Google uses gRPC for internal microservice communication (millions of RPCs per second).

Stripe uses REST for their public API (developer-friendly, cacheable, well-documented).

Netflix uses gRPC between internal services and REST for their public API.

The Interview Take

Use REST for external/public APIs and gRPC for internal service-to-service communication. Mention this hybrid approach in interviews.

Source | System-Design-Overview

Practical Implementation for .NET Developers

In a .NET application, you would typically implement this pattern using the following approach:

ASP.NET Core setup: Create a service class that encapsulates the logic, register it with dependency injection, and inject it into your controllers or minimal API endpoints. The built-in DI container handles lifecycle management.

Entity Framework Core: For database interactions, EF Core provides the ORM layer. Use migrations for schema management and raw SQL for performance-critical queries. Consider Dapper for read-heavy paths where EF Core's overhead matters.

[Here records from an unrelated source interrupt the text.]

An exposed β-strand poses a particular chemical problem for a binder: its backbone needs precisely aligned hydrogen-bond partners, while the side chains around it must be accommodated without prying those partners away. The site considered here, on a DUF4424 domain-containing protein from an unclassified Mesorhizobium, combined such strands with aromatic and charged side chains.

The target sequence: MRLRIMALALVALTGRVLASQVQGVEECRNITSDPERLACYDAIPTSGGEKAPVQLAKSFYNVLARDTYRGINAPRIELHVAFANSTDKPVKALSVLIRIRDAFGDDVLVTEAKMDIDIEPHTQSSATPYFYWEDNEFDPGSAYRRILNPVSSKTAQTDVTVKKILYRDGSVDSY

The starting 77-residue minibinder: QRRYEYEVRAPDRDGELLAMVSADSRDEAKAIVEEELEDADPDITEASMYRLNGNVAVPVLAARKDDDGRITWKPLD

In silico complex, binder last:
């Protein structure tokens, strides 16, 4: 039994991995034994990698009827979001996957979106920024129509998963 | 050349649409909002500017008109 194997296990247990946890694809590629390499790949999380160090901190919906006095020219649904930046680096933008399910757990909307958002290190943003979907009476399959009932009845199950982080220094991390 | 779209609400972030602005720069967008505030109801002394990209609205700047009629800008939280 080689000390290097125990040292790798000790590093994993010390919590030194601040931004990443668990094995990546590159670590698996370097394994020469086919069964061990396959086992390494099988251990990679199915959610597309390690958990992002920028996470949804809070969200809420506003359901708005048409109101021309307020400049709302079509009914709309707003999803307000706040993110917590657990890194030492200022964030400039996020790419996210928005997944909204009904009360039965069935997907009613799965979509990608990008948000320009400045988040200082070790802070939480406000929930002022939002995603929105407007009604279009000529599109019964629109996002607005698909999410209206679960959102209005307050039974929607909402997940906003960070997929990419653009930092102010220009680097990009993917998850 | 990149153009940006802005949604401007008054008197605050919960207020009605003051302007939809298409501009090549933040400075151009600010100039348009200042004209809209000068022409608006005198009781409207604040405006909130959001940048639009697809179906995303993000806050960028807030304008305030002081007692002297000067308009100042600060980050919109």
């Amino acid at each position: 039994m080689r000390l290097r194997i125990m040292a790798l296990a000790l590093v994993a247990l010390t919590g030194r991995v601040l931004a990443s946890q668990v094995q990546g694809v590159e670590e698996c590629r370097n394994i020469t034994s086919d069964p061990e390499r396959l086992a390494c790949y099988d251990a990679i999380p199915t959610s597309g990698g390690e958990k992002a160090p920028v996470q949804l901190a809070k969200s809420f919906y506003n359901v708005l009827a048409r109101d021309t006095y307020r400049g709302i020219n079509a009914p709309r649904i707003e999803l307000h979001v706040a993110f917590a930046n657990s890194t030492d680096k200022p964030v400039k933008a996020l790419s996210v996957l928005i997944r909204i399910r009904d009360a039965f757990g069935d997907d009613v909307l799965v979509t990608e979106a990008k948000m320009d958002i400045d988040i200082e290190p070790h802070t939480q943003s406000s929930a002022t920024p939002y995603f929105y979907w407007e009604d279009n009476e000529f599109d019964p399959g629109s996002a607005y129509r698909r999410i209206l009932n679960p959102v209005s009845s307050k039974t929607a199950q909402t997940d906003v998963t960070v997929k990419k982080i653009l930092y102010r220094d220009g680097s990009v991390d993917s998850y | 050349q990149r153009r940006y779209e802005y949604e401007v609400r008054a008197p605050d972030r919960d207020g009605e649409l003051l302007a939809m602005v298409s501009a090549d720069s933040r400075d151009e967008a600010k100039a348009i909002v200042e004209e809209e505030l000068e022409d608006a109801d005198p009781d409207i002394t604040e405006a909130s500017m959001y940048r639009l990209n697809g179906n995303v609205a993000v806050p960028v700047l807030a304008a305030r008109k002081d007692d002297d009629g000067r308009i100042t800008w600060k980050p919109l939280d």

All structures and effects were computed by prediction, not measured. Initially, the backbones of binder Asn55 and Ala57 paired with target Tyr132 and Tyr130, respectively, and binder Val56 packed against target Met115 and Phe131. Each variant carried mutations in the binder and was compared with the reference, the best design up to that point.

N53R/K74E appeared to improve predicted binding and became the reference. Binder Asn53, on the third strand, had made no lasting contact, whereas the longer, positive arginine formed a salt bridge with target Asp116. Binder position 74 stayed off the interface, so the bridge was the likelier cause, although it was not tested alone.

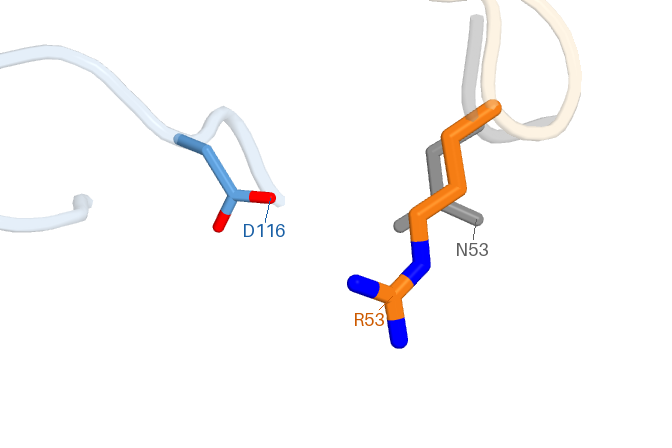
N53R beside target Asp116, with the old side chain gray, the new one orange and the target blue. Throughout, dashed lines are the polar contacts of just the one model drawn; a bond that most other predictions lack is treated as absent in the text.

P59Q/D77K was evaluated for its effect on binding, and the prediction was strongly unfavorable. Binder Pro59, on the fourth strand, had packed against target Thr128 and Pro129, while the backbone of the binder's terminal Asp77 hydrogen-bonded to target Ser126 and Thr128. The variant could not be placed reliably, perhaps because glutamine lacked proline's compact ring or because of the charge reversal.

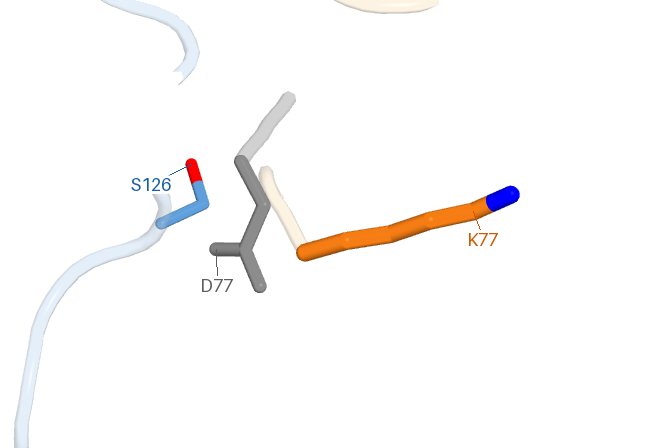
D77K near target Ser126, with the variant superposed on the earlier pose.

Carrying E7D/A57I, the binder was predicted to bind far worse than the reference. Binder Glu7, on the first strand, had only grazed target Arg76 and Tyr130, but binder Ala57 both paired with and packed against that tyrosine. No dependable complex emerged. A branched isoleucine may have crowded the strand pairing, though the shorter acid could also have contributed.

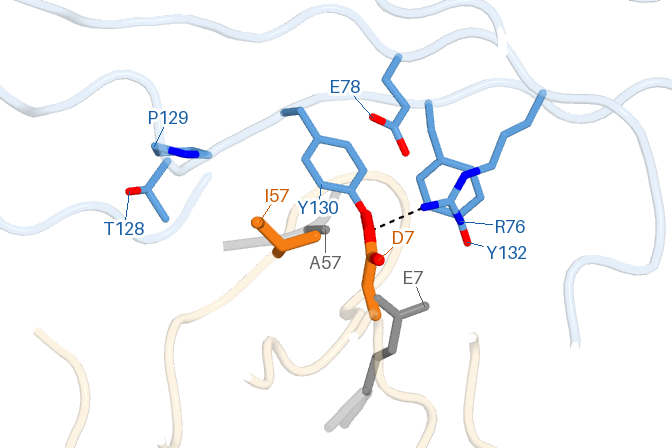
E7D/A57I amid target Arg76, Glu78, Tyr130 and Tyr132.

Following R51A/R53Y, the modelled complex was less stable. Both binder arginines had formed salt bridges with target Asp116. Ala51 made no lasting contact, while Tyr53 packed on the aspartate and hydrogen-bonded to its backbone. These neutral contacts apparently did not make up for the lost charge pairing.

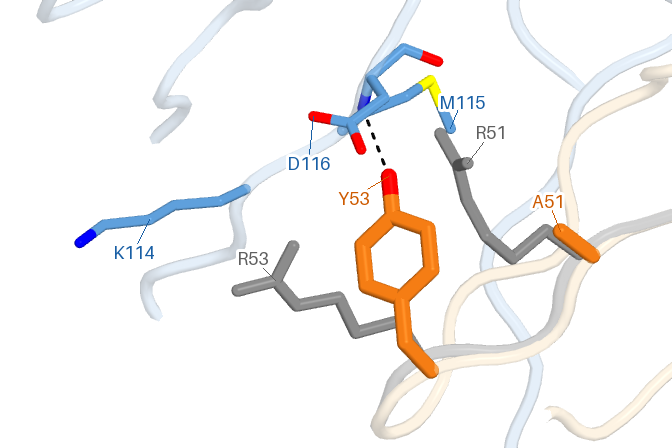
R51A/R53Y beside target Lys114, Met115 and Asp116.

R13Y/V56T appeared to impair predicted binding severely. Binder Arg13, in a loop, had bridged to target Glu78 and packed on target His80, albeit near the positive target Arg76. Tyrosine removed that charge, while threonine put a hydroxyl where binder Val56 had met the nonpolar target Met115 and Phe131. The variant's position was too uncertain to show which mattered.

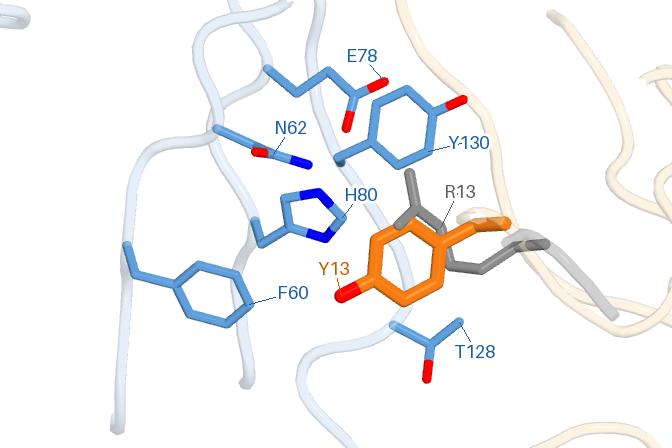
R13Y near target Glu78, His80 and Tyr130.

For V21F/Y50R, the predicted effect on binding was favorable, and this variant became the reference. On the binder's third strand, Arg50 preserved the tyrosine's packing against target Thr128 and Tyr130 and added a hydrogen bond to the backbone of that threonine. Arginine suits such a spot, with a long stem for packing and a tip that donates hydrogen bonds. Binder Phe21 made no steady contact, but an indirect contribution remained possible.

Azure integration: If deploying to Azure, leverage managed services — Azure Cache for Redis, Azure SQL, Azure Service Bus, Azure Cosmos DB. These eliminate operational overhead and provide built-in monitoring through Application Insights.

Testing: Use xUnit with Testcontainers for integration tests that spin up real databases in Docker. Mock external dependencies with NSubstitute. The WebApplicationFactory class lets you test your entire HTTP pipeline in-process.

Monitoring: Add Application Insights telemetry to track request latency, dependency calls, and custom metrics. Use structured logging with Serilog to make production debugging possible:

Log.Information("Processing order {OrderId} for {CustomerId}", orderId, customerId);

This gives you searchable, structured logs in Azure Monitor or Seq.

Real-World Decision Framework

REST (Representational State Transfer) treats everything as a resource accessed via standard HTTP methods. RPC (Remote Procedure Call) treats remote services as functions you call with parameters. Both are valid patterns with different strengths.

When REST Wins

REST is the default choice for public-facing APIs and web applications:

• Public APIs: Stripe, GitHub, and Twilio all use REST. It is the most widely understood API style.
• CRUD applications: When your operations map naturally to Create, Read, Update, Delete, REST is intuitive. GET /users/123, POST /orders, DELETE /items/456.
• Browser clients: REST works over standard HTTP, which every browser and mobile framework supports natively.
• Caching: REST responses are cacheable because GET requests are idempotent. CDNs and browser caches work out of the box.

Technologies: HTTP/JSON, OpenAPI/Swagger, Express.js, ASP.NET Web API, Django REST Framework.

When RPC Wins

RPC excels for internal service-to-service communication where performance matters:

• Microservice communication: gRPC with Protocol Buffers provides type-safe, high-performance calls between internal services. Google uses gRPC for virtually all internal service communication.
• Streaming: gRPC supports bidirectional streaming — useful for real-time data feeds, chat, and IoT.
• Performance-critical paths: gRPC with Protobuf serialization is 5-10x faster than REST with JSON for serialization/deserialization.
• Polyglot environments: gRPC generates client and server code in 10+ languages from a single .proto definition.

Technologies: gRPC, Thrift, tRPC, Protocol Buffers, Avro.

The Modern Pattern: REST Outside, gRPC Inside

Most large-scale systems use REST for external APIs (consumed by web/mobile clients) and gRPC for internal service-to-service calls. This gives you broad client compatibility externally and high performance internally.

Interview Decision Guide

1. Who consumes this API? External developers → REST. Internal services → consider gRPC.
2. What is the data format? Flexible/self-documenting → REST/JSON. Compact/typed → gRPC/Protobuf.
3. Do you need streaming? Yes → gRPC. No → REST is fine.
4. Do you need browser support? Yes → REST (gRPC-Web exists but adds complexity). No → either works.

.NET Implementation

REST: Use ASP.NET Core Minimal APIs or Controllers with [ApiController]. gRPC: Use Grpc.AspNetCore package — define services in .proto files, generate C# code with Grpc.Tools. Both can coexist in the same ASP.NET Core application on different ports.